§ GIVEN RECORDS
----------------------------------------
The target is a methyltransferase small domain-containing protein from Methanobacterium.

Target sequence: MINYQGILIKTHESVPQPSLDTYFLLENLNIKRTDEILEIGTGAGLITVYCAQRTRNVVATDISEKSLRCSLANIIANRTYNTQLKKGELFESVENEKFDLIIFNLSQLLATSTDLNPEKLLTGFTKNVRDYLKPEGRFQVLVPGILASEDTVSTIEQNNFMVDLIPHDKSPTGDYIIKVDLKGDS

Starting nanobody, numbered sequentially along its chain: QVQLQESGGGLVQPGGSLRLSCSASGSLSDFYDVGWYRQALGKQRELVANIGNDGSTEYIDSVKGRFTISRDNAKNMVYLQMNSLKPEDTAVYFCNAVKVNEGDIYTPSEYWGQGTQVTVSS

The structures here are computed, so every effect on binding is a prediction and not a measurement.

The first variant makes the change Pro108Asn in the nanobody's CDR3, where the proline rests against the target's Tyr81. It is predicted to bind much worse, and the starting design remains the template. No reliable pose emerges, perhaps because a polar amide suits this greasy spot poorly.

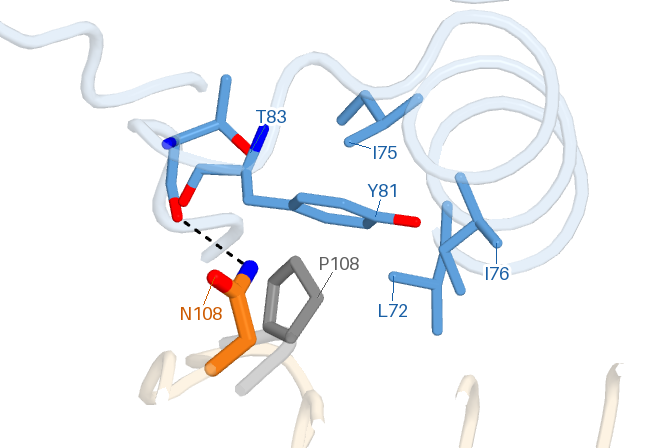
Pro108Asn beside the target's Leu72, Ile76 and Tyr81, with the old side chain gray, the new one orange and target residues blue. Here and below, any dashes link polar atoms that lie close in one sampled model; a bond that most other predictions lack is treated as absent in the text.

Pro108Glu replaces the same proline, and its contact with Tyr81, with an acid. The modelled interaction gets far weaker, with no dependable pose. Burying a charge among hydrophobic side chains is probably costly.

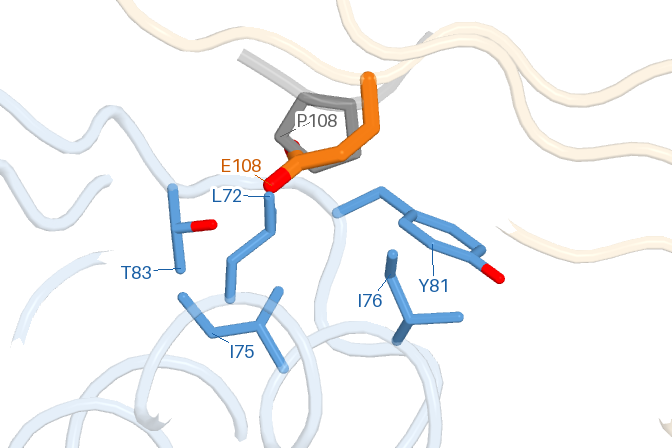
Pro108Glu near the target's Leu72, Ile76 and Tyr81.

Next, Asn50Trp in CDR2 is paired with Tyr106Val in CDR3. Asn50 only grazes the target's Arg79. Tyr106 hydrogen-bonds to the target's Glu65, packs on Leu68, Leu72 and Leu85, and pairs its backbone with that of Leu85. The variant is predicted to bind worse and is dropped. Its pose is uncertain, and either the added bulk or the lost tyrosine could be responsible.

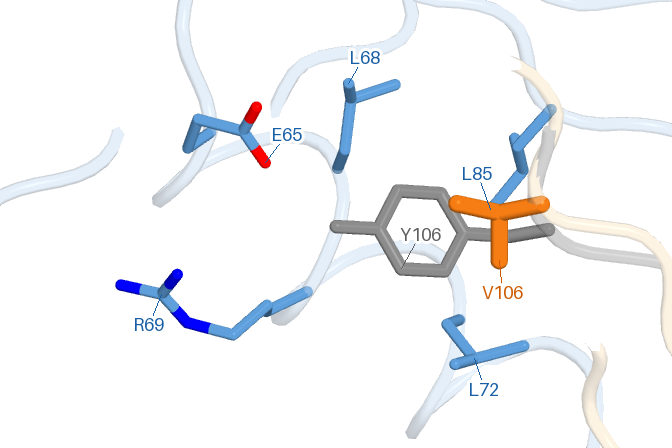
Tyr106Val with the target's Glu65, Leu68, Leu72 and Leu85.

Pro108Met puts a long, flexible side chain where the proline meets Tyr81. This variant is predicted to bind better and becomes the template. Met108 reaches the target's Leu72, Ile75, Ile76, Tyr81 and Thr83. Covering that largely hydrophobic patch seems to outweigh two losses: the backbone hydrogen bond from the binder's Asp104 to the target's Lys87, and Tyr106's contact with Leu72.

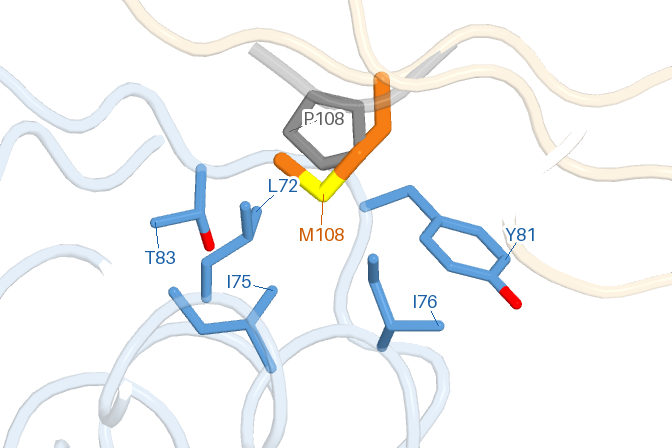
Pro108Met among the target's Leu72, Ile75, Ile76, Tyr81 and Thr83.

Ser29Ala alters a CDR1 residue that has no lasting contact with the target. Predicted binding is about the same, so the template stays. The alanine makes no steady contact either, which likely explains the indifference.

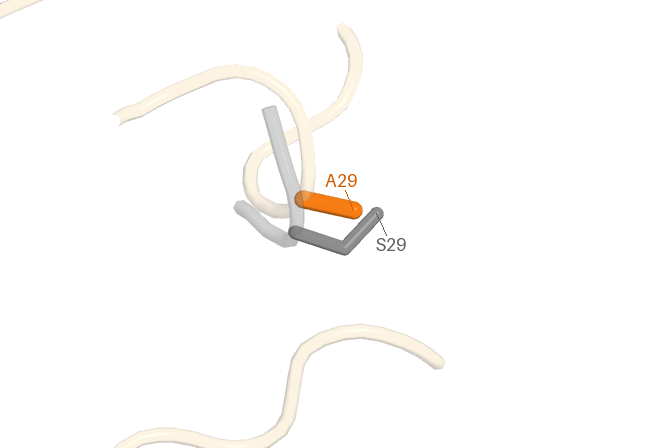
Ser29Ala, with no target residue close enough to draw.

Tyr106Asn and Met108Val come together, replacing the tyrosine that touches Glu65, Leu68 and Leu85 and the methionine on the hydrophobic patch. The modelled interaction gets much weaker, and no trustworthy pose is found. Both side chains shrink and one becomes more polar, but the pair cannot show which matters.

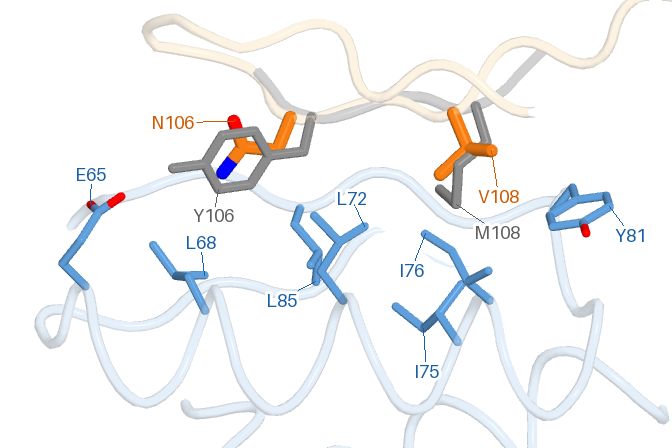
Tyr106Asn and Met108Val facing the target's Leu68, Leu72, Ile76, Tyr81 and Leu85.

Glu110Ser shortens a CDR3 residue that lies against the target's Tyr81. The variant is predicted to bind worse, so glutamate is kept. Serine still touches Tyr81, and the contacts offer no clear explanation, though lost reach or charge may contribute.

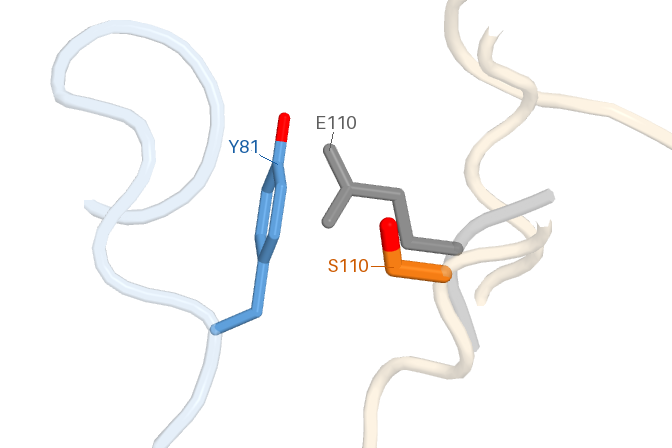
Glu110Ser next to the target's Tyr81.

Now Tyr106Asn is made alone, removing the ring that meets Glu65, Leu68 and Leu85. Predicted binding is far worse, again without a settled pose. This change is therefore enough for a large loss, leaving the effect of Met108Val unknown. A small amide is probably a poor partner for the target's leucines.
----------------------------------------
§ WORK ORDER
Your copy should match every record exactly and contain no pictures.

§ TASK RESPONSE
The target is a methyltransferase small domain-containing protein from Methanobacterium.

Target sequence: MINYQGILIKTHESVPQPSLDTYFLLENLNIKRTDEILEIGTGAGLITVYCAQRTRNVVATDISEKSLRCSLANIIANRTYNTQLKKGELFESVENEKFDLIIFNLSQLLATSTDLNPEKLLTGFTKNVRDYLKPEGRFQVLVPGILASEDTVSTIEQNNFMVDLIPHDKSPTGDYIIKVDLKGDS

Starting nanobody, numbered sequentially along its chain: QVQLQESGGGLVQPGGSLRLSCSASGSLSDFYDVGWYRQALGKQRELVANIGNDGSTEYIDSVKGRFTISRDNAKNMVYLQMNSLKPEDTAVYFCNAVKVNEGDIYTPSEYWGQGTQVTVSS

The structures here are computed, so every effect on binding is a prediction and not a measurement.

The first variant makes the change Pro108Asn in the nanobody's CDR3, where the proline rests against the target's Tyr81. It is predicted to bind much worse, and the starting design remains the template. No reliable pose emerges, perhaps because a polar amide suits this greasy spot poorly.

Pro108Asn beside the target's Leu72, Ile76 and Tyr81, with the old side chain gray, the new one orange and target residues blue. Here and below, any dashes link polar atoms that lie close in one sampled model; a bond that most other predictions lack is treated as absent in the text.

Pro108Glu replaces the same proline, and its contact with Tyr81, with an acid. The modelled interaction gets far weaker, with no dependable pose. Burying a charge among hydrophobic side chains is probably costly.

Pro108Glu near the target's Leu72, Ile76 and Tyr81.

Next, Asn50Trp in CDR2 is paired with Tyr106Val in CDR3. Asn50 only grazes the target's Arg79. Tyr106 hydrogen-bonds to the target's Glu65, packs on Leu68, Leu72 and Leu85, and pairs its backbone with that of Leu85. The variant is predicted to bind worse and is dropped. Its pose is uncertain, and either the added bulk or the lost tyrosine could be responsible.

Tyr106Val with the target's Glu65, Leu68, Leu72 and Leu85.

Pro108Met puts a long, flexible side chain where the proline meets Tyr81. This variant is predicted to bind better and becomes the template. Met108 reaches the target's Leu72, Ile75, Ile76, Tyr81 and Thr83. Covering that largely hydrophobic patch seems to outweigh two losses: the backbone hydrogen bond from the binder's Asp104 to the target's Lys87, and Tyr106's contact with Leu72.

Pro108Met among the target's Leu72, Ile75, Ile76, Tyr81 and Thr83.

Ser29Ala alters a CDR1 residue that has no lasting contact with the target. Predicted binding is about the same, so the template stays. The alanine makes no steady contact either, which likely explains the indifference.

Ser29Ala, with no target residue close enough to draw.

Tyr106Asn and Met108Val come together, replacing the tyrosine that touches Glu65, Leu68 and Leu85 and the methionine on the hydrophobic patch. The modelled interaction gets much weaker, and no trustworthy pose is found. Both side chains shrink and one becomes more polar, but the pair cannot show which matters.

Tyr106Asn and Met108Val facing the target's Leu68, Leu72, Ile76, Tyr81 and Leu85.

Glu110Ser shortens a CDR3 residue that lies against the target's Tyr81. The variant is predicted to bind worse, so glutamate is kept. Serine still touches Tyr81, and the contacts offer no clear explanation, though lost reach or charge may contribute.

Glu110Ser next to the target's Tyr81.

Now Tyr106Asn is made alone, removing the ring that meets Glu65, Leu68 and Leu85. Predicted binding is far worse, again without a settled pose. This change is therefore enough for a large loss, leaving the effect of Met108Val unknown. A small amide is probably a poor partner for the target's leucines.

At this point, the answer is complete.